- **Exercise directions**: Every line of the material needs an exact copy, apart from the images.

- **Material for this exercise**:
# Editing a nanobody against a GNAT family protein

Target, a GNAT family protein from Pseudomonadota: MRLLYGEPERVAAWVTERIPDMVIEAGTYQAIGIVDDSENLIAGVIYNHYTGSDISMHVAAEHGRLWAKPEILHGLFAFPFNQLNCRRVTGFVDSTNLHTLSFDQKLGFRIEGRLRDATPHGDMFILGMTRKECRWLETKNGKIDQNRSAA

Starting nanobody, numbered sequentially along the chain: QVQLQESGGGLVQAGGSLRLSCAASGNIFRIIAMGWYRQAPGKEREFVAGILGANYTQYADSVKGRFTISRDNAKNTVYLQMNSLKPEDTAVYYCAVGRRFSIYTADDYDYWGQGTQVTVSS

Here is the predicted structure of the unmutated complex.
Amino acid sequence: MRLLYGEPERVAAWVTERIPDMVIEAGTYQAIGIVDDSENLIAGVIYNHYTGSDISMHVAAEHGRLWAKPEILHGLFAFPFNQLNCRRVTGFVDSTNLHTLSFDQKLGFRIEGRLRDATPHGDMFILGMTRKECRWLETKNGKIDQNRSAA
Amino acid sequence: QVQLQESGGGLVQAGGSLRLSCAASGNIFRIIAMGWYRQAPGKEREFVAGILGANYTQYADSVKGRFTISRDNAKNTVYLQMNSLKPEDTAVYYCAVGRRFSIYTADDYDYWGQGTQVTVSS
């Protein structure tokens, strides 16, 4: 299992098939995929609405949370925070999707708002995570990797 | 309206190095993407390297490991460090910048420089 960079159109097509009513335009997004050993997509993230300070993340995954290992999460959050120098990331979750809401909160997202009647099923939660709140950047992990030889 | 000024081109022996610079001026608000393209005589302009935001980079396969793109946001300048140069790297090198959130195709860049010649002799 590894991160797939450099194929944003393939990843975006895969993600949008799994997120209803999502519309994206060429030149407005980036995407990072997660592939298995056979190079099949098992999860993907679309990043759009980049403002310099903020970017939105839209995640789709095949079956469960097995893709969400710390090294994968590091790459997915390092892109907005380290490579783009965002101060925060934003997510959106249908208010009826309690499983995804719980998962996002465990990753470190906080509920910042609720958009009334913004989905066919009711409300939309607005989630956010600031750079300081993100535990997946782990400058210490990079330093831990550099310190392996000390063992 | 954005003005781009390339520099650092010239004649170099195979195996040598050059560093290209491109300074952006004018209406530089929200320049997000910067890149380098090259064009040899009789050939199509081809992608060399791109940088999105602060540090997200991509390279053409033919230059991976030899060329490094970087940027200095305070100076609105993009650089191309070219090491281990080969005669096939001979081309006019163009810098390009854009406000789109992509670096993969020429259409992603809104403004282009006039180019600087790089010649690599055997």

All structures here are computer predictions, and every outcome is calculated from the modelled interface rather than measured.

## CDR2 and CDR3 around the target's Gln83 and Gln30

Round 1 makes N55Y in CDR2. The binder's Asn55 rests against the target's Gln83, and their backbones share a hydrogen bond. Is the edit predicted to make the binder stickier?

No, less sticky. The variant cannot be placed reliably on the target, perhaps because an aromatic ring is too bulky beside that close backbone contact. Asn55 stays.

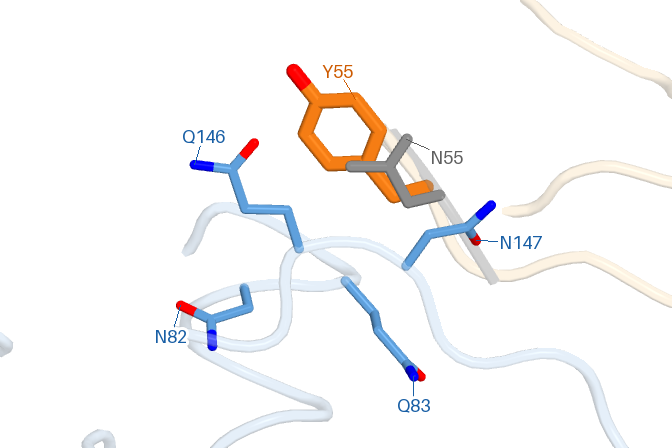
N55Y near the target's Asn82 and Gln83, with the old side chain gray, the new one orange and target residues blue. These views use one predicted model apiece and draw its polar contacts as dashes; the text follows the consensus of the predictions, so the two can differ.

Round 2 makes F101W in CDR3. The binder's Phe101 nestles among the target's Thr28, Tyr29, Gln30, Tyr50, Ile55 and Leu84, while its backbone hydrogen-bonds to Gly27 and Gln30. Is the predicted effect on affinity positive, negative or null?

- **Exercise solution**:
# Editing a nanobody against a GNAT family protein

Target, a GNAT family protein from Pseudomonadota: MRLLYGEPERVAAWVTERIPDMVIEAGTYQAIGIVDDSENLIAGVIYNHYTGSDISMHVAAEHGRLWAKPEILHGLFAFPFNQLNCRRVTGFVDSTNLHTLSFDQKLGFRIEGRLRDATPHGDMFILGMTRKECRWLETKNGKIDQNRSAA

Starting nanobody, numbered sequentially along the chain: QVQLQESGGGLVQAGGSLRLSCAASGNIFRIIAMGWYRQAPGKEREFVAGILGANYTQYADSVKGRFTISRDNAKNTVYLQMNSLKPEDTAVYYCAVGRRFSIYTADDYDYWGQGTQVTVSS

Here is the predicted structure of the unmutated complex.
Amino acid sequence: MRLLYGEPERVAAWVTERIPDMVIEAGTYQAIGIVDDSENLIAGVIYNHYTGSDISMHVAAEHGRLWAKPEILHGLFAFPFNQLNCRRVTGFVDSTNLHTLSFDQKLGFRIEGRLRDATPHGDMFILGMTRKECRWLETKNGKIDQNRSAA
Amino acid sequence: QVQLQESGGGLVQAGGSLRLSCAASGNIFRIIAMGWYRQAPGKEREFVAGILGANYTQYADSVKGRFTISRDNAKNTVYLQMNSLKPEDTAVYYCAVGRRFSIYTADDYDYWGQGTQVTVSS
């Protein structure tokens, strides 16, 4: 299992098939995929609405949370925070999707708002995570990797 | 309206190095993407390297490991460090910048420089 960079159109097509009513335009997004050993997509993230300070993340995954290992999460959050120098990331979750809401909160997202009647099923939660709140950047992990030889 | 000024081109022996610079001026608000393209005589302009935001980079396969793109946001300048140069790297090198959130195709860049010649002799 590894991160797939450099194929944003393939990843975006895969993600949008799994997120209803999502519309994206060429030149407005980036995407990072997660592939298995056979190079099949098992999860993907679309990043759009980049403002310099903020970017939105839209995640789709095949079956469960097995893709969400710390090294994968590091790459997915390092892109907005380290490579783009965002101060925060934003997510959106249908208010009826309690499983995804719980998962996002465990990753470190906080509920910042609720958009009334913004989905066919009711409300939309607005989630956010600031750079300081993100535990997946782990400058210490990079330093831990550099310190392996000390063992 | 954005003005781009390339520099650092010239004649170099195979195996040598050059560093290209491109300074952006004018209406530089929200320049997000910067890149380098090259064009040899009789050939199509081809992608060399791109940088999105602060540090997200991509390279053409033919230059991976030899060329490094970087940027200095305070100076609105993009650089191309070219090491281990080969005669096939001979081309006019163009810098390009854009406000789109992509670096993969020429259409992603809104403004282009006039180019600087790089010649690599055997």

All structures here are computer predictions, and every outcome is calculated from the modelled interface rather than measured.

## CDR2 and CDR3 around the target's Gln83 and Gln30

Round 1 makes N55Y in CDR2. The binder's Asn55 rests against the target's Gln83, and their backbones share a hydrogen bond. Is the edit predicted to make the binder stickier?

No, less sticky. The variant cannot be placed reliably on the target, perhaps because an aromatic ring is too bulky beside that close backbone contact. Asn55 stays.

N55Y near the target's Asn82 and Gln83, with the old side chain gray, the new one orange and target residues blue. These views use one predicted model apiece and draw its polar contacts as dashes; the text follows the consensus of the predictions, so the two can differ.

Round 2 makes F101W in CDR3. The binder's Phe101 nestles among the target's Thr28, Tyr29, Gln30, Tyr50, Ile55 and Leu84, while its backbone hydrogen-bonds to Gly27 and Gln30. Is the predicted effect on affinity positive, negative or null?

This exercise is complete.